About one year ago I had a so-called aha moment and decided to write a book. I had two or three subjects in mind, first choice was HTML Panels’ Licensing Solutions – i.e. how to build trial versions, anti-piracy systems, and the like. Luckily, and I really mean: luckily, I changed my mind and tackled a topic appealing to a slightly broader audience: the HTML Panels Development course was born.

Still, licensing systems in the context of HTML Panels are a soft spot of mine (see my old post about partial serial number verification), and I wish I had time to write that book! I did build, from my biased point of view, very good prototypes back then: for instance implementing RSA encryption, or server-side automatic licensing files delivery to be used in conjunction with e-commerce providers. Whatever you choose to do, you’re protection system must rely on secured code that nobody can look at – which is what this article is all about.

Sealed enough

As a due preamble, there’s no such a thing as unbreakable software. Let’s admit however that you and I, we’re possibly not building stuff that has very much appeal to the international crackers community, no? For whatever reason we like to keep our code hidden (privacy, licensing systems as a form of respect to paid users…), chances are that the malice level of our wannabe pirates is not worldwide top-notch. Neither we want to die in the process of keeping our code protect, and spend too many sleepless nights over that.

As an engineer I collaborate with uses to say, “I would rather spend time building and earning money on new products”. So, a fair compromise in my opinion is to do the best that we can, being aware of both the context our products belong to (their price, spread, number of users, etc.) and the resources needed to protect them. So my own goal is to make it “sealed enough”. Where to put the bar, it’s up to you.

The tale of JsxBin

One year ago, I based all my researches and demos around licensing systems upon a very crucial feature of Panels: JsxBin code. HTML and Javascript are commonly considered inherently insecure, due to the discoverability / readability of the code. Not the case of JsxBin, a blob of gibberish nobody’s able to understand. So I carefully diverted sensible operations like http calls, cryptography etc. to the ExtendScript layer; a bit of a hassle for several reasons (main one: ExtendScript is stuck, and will probably be ‘till the end of the times, to ECMAScript 3 compatibility), but worth the effort. JsxBin was the closest thing to binary code we had.
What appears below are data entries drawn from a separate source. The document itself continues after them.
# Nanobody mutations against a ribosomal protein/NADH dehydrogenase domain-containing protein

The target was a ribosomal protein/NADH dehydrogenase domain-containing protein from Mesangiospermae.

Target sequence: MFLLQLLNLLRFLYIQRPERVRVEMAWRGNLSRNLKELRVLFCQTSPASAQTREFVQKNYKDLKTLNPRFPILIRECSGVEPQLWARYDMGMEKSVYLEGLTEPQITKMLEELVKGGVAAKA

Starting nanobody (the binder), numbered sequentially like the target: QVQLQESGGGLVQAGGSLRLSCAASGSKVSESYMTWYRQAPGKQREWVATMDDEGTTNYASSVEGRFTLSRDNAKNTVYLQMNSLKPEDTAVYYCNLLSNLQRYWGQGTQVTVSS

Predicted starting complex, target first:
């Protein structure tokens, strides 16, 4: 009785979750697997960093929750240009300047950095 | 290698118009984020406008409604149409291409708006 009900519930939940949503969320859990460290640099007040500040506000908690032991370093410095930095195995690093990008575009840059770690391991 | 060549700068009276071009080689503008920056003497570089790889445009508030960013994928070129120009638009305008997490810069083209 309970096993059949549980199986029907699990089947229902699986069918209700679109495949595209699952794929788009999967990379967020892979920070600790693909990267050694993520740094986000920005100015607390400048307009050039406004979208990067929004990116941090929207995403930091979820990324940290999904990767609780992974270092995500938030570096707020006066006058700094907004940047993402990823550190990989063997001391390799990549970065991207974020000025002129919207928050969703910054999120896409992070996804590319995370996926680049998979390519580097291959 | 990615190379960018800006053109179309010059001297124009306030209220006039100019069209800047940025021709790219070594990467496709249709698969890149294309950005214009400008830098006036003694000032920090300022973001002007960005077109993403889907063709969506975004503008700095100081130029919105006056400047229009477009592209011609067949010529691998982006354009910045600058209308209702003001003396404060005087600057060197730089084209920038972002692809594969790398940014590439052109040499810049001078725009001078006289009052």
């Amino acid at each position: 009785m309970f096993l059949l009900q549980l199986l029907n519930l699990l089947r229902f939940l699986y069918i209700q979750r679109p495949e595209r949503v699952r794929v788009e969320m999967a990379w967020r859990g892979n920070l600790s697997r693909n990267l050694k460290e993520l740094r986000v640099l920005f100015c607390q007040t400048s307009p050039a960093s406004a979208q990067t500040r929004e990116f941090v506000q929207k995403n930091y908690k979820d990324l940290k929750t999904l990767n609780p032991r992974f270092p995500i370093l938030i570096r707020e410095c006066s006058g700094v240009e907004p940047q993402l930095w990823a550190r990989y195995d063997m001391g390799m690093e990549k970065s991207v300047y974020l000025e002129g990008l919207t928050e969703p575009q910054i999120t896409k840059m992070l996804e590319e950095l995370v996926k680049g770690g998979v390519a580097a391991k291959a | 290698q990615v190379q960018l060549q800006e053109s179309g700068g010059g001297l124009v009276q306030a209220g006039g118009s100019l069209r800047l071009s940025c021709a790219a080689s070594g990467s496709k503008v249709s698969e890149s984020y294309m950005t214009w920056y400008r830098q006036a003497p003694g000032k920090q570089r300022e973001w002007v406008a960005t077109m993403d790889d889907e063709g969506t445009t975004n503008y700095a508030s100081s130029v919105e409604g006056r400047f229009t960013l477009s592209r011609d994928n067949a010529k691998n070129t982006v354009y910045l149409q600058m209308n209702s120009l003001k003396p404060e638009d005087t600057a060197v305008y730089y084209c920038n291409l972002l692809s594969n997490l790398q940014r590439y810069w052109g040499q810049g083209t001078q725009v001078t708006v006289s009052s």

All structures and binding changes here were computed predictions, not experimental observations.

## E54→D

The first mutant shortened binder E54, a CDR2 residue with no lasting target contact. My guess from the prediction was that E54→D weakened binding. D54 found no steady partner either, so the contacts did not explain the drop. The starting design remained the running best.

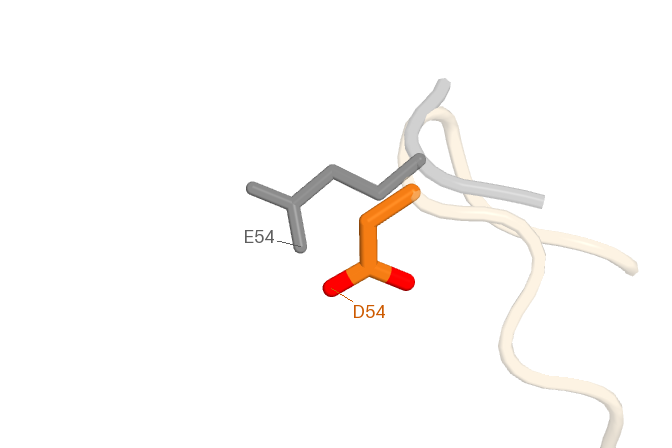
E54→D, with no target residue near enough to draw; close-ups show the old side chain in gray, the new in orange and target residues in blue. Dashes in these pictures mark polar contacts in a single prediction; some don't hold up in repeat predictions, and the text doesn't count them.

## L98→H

To make things clear, it’s not binary at all but more like an advanced form of cyphertext – a sealed box we could trust. In fact we trusted it so much that (despite being the task utterly boring, and illegal too) one would have tried to reverse-engineer it, either (a) because of a very twisted idea of fun (b) to enjoy his/her own failures as the JsxBin safeness confirmation. I know you know JsxBin if you’re reading this, but here it is what it looks like:

@JSXBIN@ES@2.0@MyBbyBn0ACJAnASzCjNjFByBWzGiPjCjKjFjDjUCEzEjOjBjNjFDFePiEjBjWjJjE
jFhAiCjBjSjSjBjOjDjBzDjBjHjFEFdhIzHjDjPjVjOjUjSjZFFeFiJjUjBjMjZzFjHjSjFjFjUGNyBn
AMEbyBn0ABJEnAEXzHjXjSjJjUjFjMjOHfjzBhEIfRBFeFiDjJjBjPhBff0DzAJCEnftJGnAEXGfVBfy
BnfABB40BiAABAJByB

Theory says that, like with any other cyphertext, given an infinite number of plain text and cypher pairs (say, Jsx and corresponding JsxBin), you can find the key to decode it. Which is what ExtendScript Toolkit (aka ESTK) provides you: just start with var a; and inspect the resulting JsxBin code, then keep adding complexity and write down your findings. On and on and on… until you’re bored to death (unless you’re a cryptography enthusiast).

You will understand me if I’m vague here – we’re at the dangerous intersection of legal and privacy issues – but lately JsxBin proved to be… not as sealed as we liked to think. I’m not saying that everybody can flip and turn it back into readable code in a snap (can you? can somebody you know?), but the probability that somebody can decypher your JsxBin isn’t zero anymore. I’d say quite small, but not zero.

Obfuscation

So what? Well, if your paranoid side isn’t zero either, you must think about some other (I’d say “extra”) form of protection, namely: obfuscation. Let me address this once and for all: javascript obfuscation is getting better and better and, with the balance between efforts, results and context we operate within – that I talked about before – I find it a very good fit. I want to make a couple of important points, though.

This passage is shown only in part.